Linux.conf.au was pretty cool – there were OLPCs to play with, faces put with names (and nicks), an awesome Open Day full of shiny demos, and a luncheon pilgrimage to the Red Hat Noodle Bar.

I gave a talk about superswitcher at the GNOME miniconf. It wasn’t the sexiest topic, and I was a little nervous (I haven’t really done a lot of presenting before), but I don’t think it sucked. It was a better experience than one I had a few years ago, when it was really cold, and my hands were stiff and frozen just before I had to get up on stage, so I thought to run some warm water over my hands, only to turn the tap on far too fast, and the splash gave me a nice big wet patch right over my groin :-). Unfortunately, the video appears to be lost. There are OGGs of Davyd’s introduction and t-shirt handing out (trust me, it’s not that interesting) beforehand, and the Avahi talk afterwards, but not the one of me. So much for my 15 minutes of fame, but really, there wasn’t a lot to it (if you want to find out what superswitcher does, just download and try it). At least Davyd took a photo.

Anyway, I talked a little bit about the wnck library, and if you want to start playing around with that, then I have some wnck python example programs that are pretty short and simple. Another example I gave is how easy a (Python) D-Bus program can be.
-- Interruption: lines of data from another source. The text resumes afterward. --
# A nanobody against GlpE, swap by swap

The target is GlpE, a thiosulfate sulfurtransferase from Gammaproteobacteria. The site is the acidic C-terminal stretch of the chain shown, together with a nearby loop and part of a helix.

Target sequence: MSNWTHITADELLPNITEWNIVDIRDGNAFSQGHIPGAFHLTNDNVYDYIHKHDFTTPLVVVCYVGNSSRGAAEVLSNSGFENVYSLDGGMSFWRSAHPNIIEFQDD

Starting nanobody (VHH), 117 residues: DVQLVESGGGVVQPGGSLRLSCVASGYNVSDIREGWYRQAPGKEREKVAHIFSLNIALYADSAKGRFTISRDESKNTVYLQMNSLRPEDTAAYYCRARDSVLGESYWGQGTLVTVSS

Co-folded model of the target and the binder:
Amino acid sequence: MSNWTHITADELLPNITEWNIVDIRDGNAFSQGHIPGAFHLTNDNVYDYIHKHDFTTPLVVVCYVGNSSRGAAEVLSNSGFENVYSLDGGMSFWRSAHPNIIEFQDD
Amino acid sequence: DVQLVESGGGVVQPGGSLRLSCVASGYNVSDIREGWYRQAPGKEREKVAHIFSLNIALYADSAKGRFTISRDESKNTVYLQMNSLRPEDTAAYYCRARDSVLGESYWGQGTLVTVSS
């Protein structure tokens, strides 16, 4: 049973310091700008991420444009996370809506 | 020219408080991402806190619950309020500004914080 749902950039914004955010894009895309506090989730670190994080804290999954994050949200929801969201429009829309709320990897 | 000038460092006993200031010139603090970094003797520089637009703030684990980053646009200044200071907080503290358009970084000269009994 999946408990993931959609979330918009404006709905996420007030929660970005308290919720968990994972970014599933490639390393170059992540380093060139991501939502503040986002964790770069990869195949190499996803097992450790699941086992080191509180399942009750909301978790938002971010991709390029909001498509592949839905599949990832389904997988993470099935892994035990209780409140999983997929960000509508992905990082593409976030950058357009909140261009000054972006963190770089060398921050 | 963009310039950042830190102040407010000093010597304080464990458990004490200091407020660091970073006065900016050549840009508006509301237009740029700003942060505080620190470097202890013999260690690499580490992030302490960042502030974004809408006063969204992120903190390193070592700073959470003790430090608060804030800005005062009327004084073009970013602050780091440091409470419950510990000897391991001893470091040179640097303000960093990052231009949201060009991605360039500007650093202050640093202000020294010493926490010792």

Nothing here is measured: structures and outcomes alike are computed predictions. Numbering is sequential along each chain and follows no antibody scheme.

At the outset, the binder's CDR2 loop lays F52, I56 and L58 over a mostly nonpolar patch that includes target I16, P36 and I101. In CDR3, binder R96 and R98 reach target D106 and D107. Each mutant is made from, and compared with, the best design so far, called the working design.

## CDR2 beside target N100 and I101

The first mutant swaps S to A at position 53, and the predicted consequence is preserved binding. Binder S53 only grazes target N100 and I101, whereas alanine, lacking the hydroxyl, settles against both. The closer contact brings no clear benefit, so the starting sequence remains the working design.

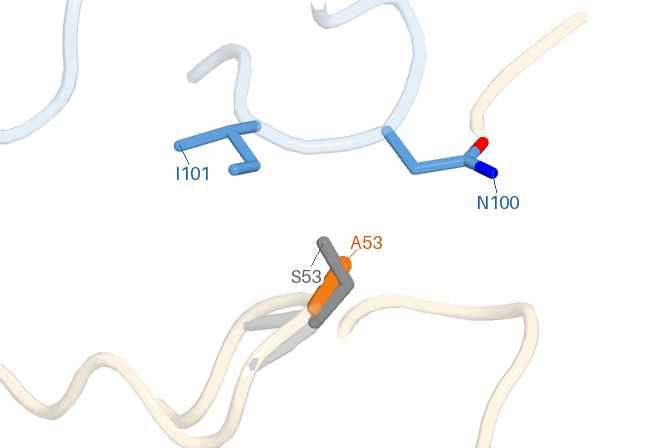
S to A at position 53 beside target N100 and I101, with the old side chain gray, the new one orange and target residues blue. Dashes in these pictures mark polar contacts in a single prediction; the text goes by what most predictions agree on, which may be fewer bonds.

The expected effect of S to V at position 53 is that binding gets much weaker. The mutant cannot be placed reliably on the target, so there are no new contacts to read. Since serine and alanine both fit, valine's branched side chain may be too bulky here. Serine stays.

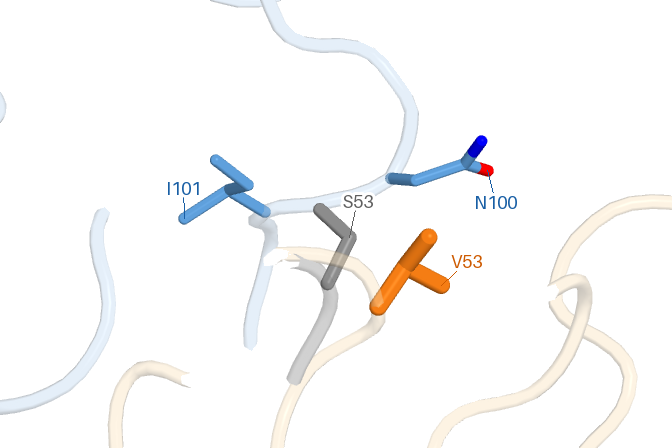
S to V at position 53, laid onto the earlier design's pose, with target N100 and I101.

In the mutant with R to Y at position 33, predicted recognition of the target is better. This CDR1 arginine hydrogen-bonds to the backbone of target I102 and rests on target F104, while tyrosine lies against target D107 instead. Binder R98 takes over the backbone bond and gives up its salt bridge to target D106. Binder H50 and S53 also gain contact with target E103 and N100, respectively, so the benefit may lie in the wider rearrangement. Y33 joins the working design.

Here’s a 4-liner that tickles superswitcher (yeah, you will need a version after 0.4):

#!/usr/bin/env python
import dbus
dbus.SessionBus().get_object('superswitcher.SuperSwitcher',
                            '/superswitcher/SuperSwitcher').TogglePopup()
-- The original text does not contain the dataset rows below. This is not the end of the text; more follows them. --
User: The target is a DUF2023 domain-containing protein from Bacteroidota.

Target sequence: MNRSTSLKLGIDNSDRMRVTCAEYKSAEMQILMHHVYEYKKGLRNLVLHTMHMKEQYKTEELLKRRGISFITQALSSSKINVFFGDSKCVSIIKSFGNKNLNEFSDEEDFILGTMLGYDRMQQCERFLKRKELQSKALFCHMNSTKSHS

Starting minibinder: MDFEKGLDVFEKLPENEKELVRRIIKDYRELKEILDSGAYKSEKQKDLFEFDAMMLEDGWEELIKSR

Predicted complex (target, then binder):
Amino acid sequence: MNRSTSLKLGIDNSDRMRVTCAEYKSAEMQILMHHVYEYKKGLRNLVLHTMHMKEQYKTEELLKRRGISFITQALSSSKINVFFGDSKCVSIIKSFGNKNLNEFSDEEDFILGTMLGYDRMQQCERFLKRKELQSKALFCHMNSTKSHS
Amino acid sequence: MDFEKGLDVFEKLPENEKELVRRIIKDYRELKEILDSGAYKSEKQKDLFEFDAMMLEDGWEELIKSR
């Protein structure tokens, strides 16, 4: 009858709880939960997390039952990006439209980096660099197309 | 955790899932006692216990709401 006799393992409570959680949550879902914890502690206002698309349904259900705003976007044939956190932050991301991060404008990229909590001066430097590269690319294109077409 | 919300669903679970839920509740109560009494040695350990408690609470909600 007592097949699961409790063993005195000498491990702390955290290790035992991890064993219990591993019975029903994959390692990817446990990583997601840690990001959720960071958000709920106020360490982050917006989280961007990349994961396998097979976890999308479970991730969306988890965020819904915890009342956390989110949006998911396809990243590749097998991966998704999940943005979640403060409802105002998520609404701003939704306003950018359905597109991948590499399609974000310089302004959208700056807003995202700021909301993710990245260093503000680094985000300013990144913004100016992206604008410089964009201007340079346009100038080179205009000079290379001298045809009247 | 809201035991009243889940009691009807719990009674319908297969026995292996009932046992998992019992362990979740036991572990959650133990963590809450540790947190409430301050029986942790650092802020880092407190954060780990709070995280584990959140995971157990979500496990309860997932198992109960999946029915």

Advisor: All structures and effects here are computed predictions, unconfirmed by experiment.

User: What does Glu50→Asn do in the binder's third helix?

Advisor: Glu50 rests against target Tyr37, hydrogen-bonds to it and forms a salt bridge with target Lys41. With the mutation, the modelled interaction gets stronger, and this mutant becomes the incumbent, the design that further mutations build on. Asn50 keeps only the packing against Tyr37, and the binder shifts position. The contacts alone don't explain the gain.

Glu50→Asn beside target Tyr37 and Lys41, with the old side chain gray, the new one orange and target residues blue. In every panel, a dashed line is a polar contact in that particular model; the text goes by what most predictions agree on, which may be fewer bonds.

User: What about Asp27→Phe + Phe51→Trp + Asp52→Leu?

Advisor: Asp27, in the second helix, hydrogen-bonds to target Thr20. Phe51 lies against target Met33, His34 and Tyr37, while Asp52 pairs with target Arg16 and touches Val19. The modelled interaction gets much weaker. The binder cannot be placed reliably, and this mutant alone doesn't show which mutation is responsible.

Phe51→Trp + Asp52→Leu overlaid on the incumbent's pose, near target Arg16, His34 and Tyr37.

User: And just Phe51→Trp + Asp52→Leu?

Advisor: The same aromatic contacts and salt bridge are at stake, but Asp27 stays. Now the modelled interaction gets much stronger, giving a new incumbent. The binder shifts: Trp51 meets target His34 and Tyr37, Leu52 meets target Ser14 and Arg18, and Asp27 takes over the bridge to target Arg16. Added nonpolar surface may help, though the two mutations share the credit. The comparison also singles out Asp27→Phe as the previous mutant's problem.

Finally, Enso was just released, albeit Windows-only and trial-ware (yeah, they gotta eat). From my biased viewpoint, it looks sort of Deskbarish (they mention Python plug-ins!), sort of Superswitcherish (they switch windows by find-as-you-type title search, and they trigger on Caps Lock!), sort of Quicksilverish (Santa is still yet to gift me a BlingBook Pro), sort of Google Desktop Ctrl-Ctrl-ish, surely sort of other things I haven’t seen yet, and heavily influenced by the late Jef Raskin’s The Humane Interface (certainly interesting reading for UI designer wannabes, especially those who want to get away from the “nothing’s changed since the 90s, overlapping windows, files and folders, icons on a desktop” rut). The Flash demos are all very flash :-), although I don’t really see the life-changing-ness of being able to calculate anywhere (maybe I just wasn’t cut out to be an accountant). The “learn as” feature seems nifty at first glance (although if it’s just files or URLs, you could simply just bookmark them in Nautilus or Epiphany and pick them up in the Deskbar).
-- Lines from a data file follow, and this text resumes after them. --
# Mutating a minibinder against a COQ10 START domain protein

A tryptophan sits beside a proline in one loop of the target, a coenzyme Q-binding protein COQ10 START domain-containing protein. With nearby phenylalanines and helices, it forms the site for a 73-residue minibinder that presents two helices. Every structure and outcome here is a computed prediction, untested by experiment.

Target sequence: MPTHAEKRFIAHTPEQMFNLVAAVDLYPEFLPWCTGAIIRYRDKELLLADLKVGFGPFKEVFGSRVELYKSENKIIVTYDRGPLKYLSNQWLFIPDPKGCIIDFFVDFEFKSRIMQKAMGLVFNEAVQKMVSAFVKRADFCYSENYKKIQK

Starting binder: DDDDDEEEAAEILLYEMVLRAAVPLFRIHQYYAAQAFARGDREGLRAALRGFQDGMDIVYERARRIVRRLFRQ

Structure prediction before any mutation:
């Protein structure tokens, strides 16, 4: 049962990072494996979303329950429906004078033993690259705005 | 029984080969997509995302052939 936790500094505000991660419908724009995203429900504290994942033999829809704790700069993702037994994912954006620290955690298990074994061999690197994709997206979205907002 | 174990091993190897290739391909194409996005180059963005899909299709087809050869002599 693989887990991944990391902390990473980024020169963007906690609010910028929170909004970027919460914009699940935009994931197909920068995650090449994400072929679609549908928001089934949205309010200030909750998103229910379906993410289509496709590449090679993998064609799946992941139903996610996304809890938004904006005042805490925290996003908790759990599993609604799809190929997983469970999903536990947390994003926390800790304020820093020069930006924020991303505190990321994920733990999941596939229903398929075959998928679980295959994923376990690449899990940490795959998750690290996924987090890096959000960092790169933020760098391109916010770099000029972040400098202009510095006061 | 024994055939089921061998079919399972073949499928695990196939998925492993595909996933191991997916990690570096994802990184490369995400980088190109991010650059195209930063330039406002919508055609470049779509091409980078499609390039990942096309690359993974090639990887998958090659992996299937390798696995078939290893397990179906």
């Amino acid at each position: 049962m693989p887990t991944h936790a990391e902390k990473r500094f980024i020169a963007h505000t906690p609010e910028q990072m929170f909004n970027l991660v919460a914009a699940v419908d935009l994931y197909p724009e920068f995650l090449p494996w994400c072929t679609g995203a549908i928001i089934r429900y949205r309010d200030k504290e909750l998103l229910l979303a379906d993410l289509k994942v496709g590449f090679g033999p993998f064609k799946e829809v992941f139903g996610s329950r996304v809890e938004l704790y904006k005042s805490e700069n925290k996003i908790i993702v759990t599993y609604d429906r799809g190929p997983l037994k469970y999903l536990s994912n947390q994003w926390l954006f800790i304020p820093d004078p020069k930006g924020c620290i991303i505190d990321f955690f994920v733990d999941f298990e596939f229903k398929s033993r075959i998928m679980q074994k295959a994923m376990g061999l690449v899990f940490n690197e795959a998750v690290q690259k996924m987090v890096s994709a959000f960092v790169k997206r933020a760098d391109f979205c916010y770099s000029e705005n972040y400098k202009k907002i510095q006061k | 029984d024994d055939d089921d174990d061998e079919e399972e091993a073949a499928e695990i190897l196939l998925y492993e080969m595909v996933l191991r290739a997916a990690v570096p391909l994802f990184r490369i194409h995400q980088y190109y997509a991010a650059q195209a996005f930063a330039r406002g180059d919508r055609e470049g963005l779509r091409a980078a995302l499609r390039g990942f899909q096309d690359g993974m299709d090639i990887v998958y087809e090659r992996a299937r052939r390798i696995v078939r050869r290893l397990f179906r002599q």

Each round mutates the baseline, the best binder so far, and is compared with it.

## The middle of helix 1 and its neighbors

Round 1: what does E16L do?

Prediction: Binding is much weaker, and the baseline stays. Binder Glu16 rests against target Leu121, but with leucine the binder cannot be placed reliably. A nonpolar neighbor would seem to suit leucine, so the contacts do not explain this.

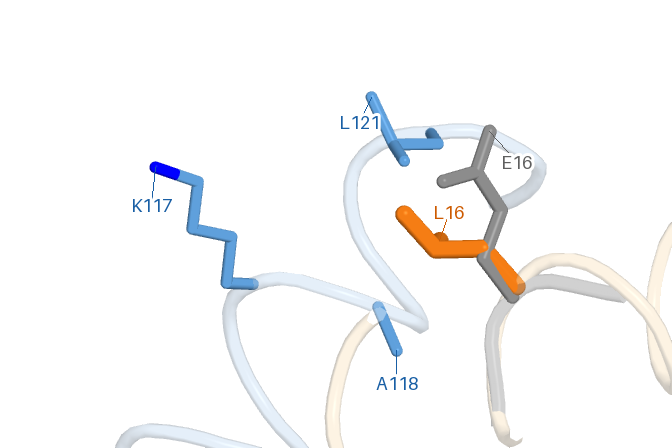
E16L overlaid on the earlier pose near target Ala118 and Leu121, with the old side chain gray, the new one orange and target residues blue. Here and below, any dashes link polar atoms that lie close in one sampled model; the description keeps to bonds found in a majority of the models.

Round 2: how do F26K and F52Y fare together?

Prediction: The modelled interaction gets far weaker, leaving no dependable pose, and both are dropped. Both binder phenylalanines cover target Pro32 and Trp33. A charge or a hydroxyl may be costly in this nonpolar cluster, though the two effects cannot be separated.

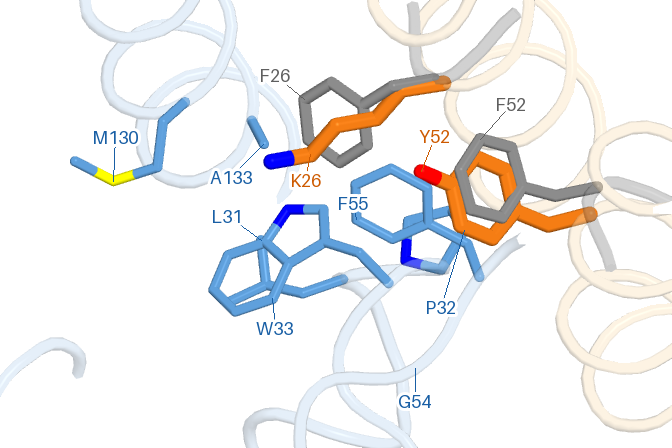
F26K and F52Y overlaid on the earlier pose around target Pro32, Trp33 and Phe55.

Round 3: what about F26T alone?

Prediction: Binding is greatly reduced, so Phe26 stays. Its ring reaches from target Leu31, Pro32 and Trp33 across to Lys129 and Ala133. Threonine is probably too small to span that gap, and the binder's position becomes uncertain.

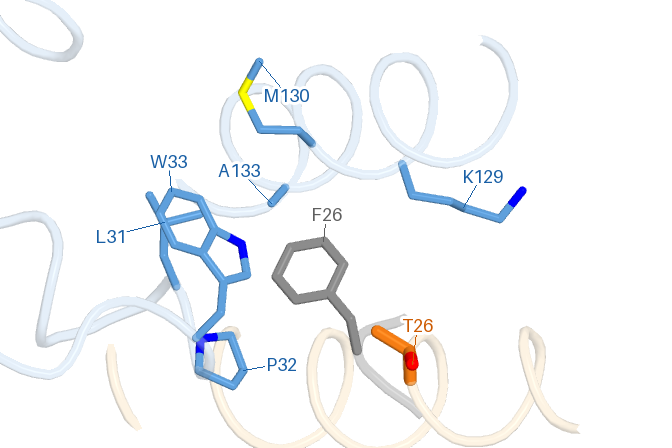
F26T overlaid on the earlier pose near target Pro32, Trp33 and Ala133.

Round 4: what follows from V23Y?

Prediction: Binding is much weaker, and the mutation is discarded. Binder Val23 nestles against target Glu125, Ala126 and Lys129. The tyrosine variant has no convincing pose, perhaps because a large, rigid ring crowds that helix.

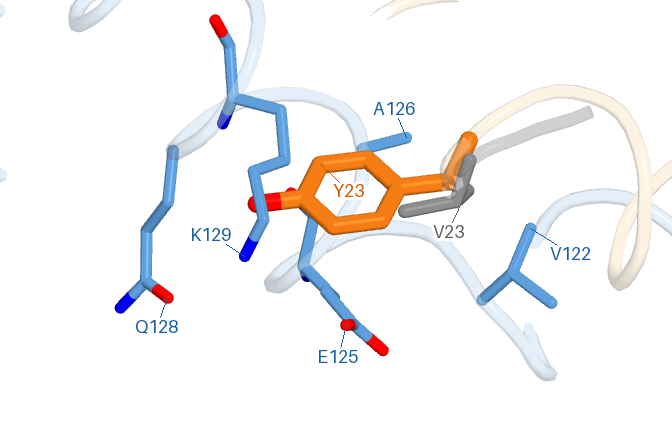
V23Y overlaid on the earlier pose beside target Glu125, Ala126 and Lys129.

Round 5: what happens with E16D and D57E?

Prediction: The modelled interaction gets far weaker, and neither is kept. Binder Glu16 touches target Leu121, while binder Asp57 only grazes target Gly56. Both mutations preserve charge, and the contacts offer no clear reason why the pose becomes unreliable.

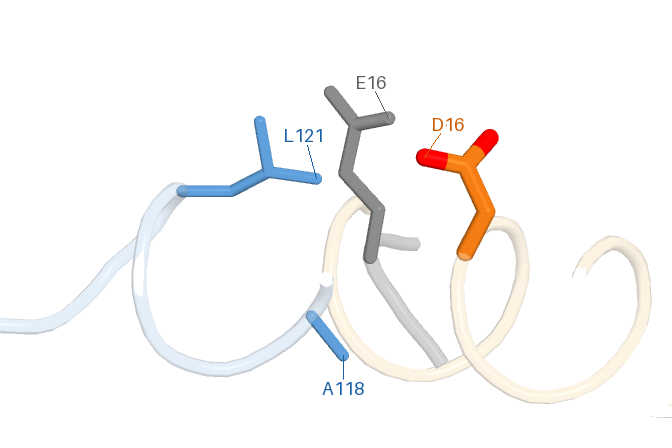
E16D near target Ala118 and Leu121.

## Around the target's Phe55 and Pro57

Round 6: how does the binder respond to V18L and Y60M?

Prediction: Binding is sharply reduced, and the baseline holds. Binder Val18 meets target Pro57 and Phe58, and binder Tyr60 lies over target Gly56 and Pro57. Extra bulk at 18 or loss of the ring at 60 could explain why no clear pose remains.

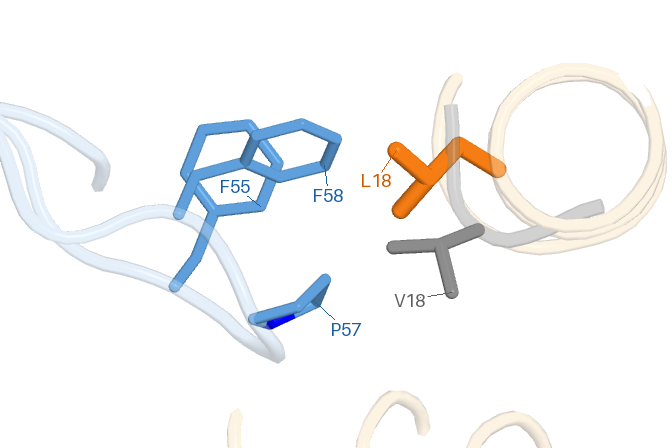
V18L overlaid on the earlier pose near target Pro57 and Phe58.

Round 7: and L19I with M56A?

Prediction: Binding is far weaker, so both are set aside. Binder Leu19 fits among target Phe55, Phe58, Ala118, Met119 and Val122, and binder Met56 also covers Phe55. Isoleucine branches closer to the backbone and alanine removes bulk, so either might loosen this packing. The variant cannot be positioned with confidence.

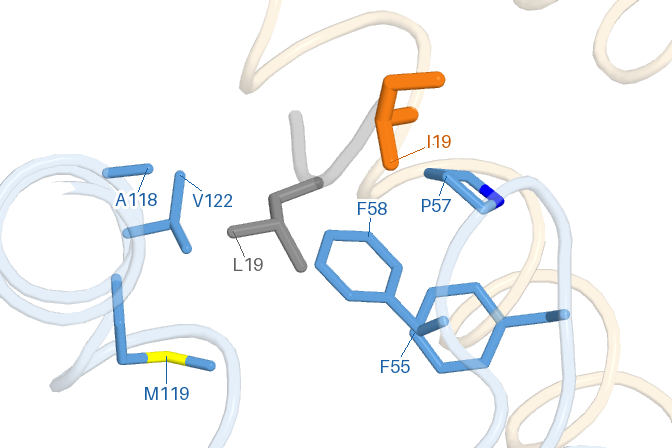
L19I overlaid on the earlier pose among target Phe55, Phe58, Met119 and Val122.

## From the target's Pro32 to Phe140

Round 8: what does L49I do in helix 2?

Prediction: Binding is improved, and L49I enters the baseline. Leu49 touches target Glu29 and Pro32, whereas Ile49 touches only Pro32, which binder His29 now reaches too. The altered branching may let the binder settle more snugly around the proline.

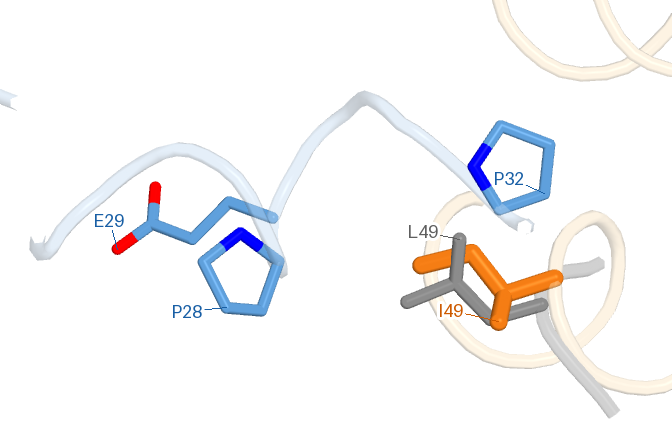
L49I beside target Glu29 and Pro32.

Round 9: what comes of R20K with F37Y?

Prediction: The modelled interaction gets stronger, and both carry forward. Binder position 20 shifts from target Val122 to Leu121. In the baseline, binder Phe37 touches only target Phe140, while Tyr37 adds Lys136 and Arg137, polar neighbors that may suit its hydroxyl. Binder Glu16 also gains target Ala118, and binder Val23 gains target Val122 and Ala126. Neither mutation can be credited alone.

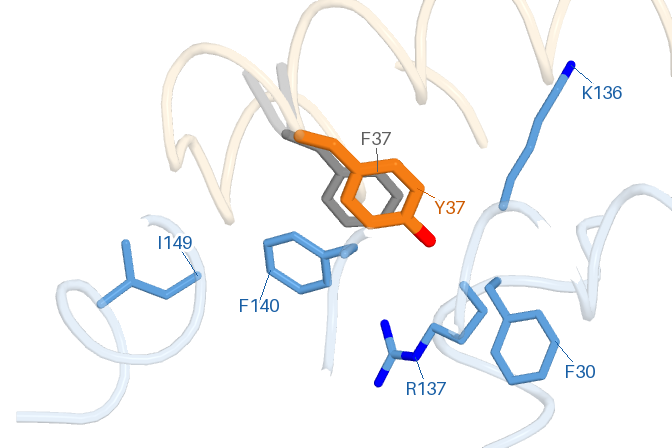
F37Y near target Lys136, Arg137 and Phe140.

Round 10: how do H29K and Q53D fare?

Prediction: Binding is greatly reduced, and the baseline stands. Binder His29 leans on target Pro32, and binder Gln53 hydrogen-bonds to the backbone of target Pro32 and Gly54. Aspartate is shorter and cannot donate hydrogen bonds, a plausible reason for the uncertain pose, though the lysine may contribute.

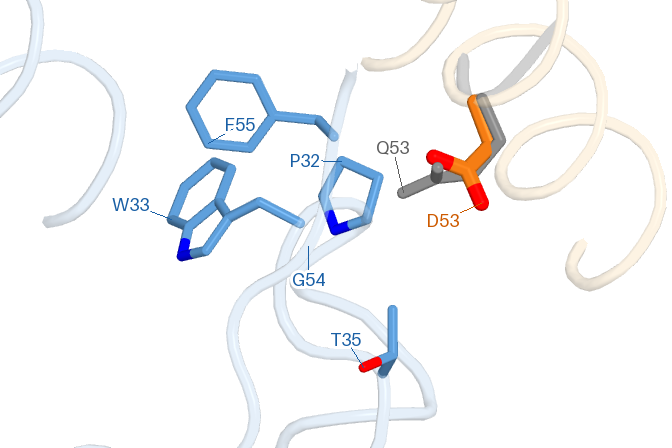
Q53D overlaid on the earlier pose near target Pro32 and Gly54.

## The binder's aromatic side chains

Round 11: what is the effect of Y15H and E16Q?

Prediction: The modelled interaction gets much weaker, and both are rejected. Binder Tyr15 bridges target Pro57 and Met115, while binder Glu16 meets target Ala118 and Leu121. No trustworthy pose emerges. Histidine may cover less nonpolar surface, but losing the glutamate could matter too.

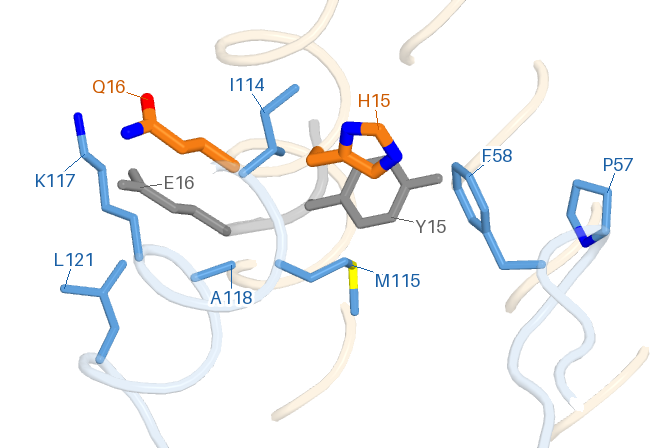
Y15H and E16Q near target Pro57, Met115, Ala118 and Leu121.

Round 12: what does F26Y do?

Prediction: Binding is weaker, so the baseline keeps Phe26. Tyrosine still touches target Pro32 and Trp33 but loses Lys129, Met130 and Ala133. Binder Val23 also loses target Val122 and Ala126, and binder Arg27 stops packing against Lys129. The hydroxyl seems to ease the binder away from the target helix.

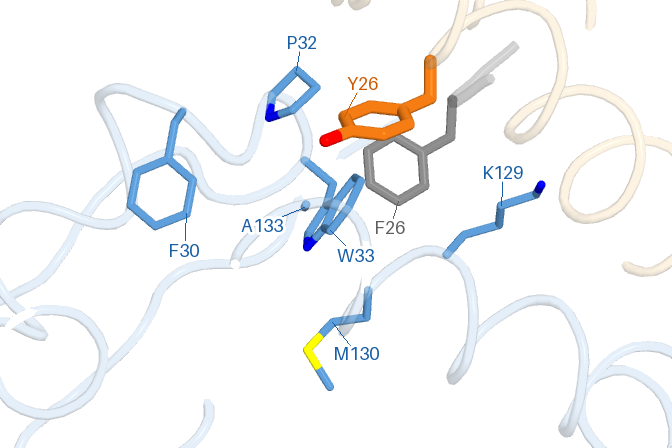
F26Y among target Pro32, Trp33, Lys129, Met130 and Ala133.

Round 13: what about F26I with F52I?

Update (2007-01-29): Terry didn’t win, by the way, but he still made the news. Apparently he “is a true-blue Australian with a fondness for meat pies, football, cricket, and our easygoing, honest, and relaxed culture”, despite me being unable to remember the last time he ate a meat pie, watched the footy, or the cricket. He is, however, easygoing, honest and relaxed.